Increased SCD in epilepsy reflects the development of acidosis in the brain, resulting from the characteristic changes in energy processes. During convulsive states, glycolysis increases, and the content of lactic and pyruvic acids increases in different parts of the brain. Therefore, during discharges of a population of epileptic neurons, a strong metabolic acidosis is observed in the brain (pH up to 7.24). The activity of mitochondrial enzymes (succinate dehydrogenase, cytochro-oxidase and glutamate dehydrogenase), on the contrary, decreases. The energy of the respiratory chain “leaks” to non-phosphorylating processes associated with epileptogenesis (KI Pogodaev, 1986).
Between the parameters of the SCP and EEG revealed a significant correlation. That
the correlation reaches only an average level; it can be connected both by a complex relationship between the functional activity and the energy metabolism of the brain, and a certain influence of extracerebral processes on the brain SCP.

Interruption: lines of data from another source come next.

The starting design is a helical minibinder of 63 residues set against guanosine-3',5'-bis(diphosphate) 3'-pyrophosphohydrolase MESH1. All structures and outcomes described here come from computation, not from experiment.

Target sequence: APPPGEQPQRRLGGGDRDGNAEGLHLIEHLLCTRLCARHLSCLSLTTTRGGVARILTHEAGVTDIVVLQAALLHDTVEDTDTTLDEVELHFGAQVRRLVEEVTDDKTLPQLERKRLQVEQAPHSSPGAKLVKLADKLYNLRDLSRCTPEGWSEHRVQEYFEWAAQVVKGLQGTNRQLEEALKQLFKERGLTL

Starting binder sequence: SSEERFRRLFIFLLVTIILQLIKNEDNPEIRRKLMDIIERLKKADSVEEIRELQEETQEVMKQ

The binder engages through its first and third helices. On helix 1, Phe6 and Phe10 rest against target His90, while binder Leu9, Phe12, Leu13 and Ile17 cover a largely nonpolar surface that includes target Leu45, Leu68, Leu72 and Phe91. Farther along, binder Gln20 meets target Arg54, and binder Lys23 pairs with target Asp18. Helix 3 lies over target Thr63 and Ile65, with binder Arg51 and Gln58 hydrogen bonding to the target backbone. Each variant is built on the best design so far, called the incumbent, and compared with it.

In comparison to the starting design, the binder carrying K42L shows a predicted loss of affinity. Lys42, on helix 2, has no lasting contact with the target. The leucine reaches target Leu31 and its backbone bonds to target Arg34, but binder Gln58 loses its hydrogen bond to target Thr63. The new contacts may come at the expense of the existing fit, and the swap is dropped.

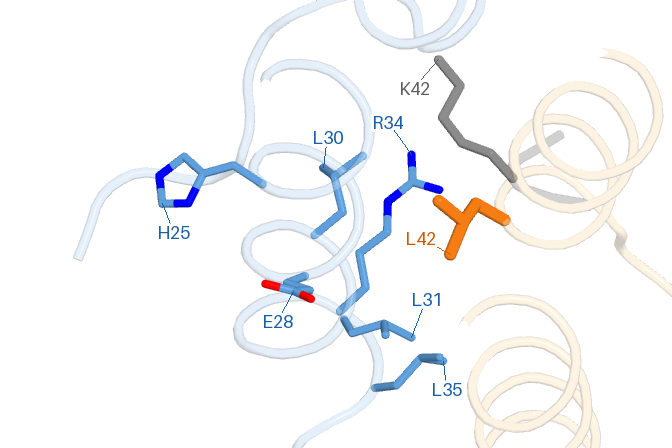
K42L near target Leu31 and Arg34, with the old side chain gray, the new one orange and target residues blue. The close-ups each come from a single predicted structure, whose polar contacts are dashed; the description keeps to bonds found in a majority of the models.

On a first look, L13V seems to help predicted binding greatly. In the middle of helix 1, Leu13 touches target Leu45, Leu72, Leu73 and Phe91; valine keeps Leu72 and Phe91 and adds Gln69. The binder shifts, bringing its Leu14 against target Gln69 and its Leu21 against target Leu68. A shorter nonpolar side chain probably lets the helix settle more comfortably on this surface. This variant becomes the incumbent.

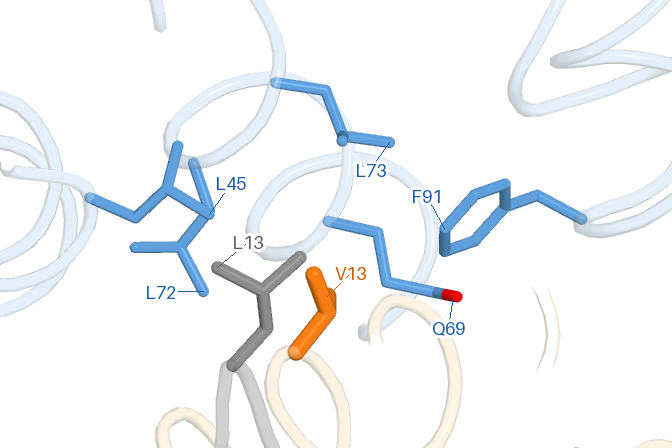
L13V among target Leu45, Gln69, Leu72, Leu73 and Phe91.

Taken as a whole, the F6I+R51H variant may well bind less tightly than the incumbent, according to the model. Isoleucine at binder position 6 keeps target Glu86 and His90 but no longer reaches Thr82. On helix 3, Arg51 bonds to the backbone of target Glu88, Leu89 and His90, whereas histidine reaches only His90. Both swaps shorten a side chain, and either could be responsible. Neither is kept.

In general, the data obtained allow us to characterize the relationship between SCP and EEG as follows. With low functional activity of the brain and low cerebral energy metabolism, low SCP is recorded, the relative spectral power of the alpha rhythm is lowered, and theta and delta activities are increased. With an increase in the functional activity of the brain to the optimum level, the relative spectral power of the alpha rhythm increases, while the slow-wave activity decreases, which is accompanied by an increase in energy exchange, a slight acidification of the brain and, accordingly, an increase in UPP. The increase in the functional activity of the brain, accompanied by depression of the alpha rhythm (desynchronous type of EEG), is associated with increased energy metabolism and increased UPP. The appearance of bilateral-synchronous epileptiform activity on EEG,in which the relative power of the alpha rhythm decreases and the relative power of slow-wave activity increases, it is accompanied by a significant increase in UPP, apparently related to the transition to anaerobic oxidation and the accumulation of lactate in the nervous tissue.
The relationship of cerebral energy metabolism and evoked potentials
Interest in the study of the relationship between cerebral energy processes and the function of nerve cells associated with the transmission and processing of sensory information, due to the fundamental importance of this issue and its little knowledge. According to PET, the more nerve centers are involved in activities related to the processing of information, the higher the consumption of glucose and the more markedly acidification of the nervous tissue occurs. However, this question is not so simple, since it is clear that the relationship between extracellular pH and neural activity is non-linear, and the relationship between the dynamics of induced potentials (TL) and SCP depends on the original functional state of the brain.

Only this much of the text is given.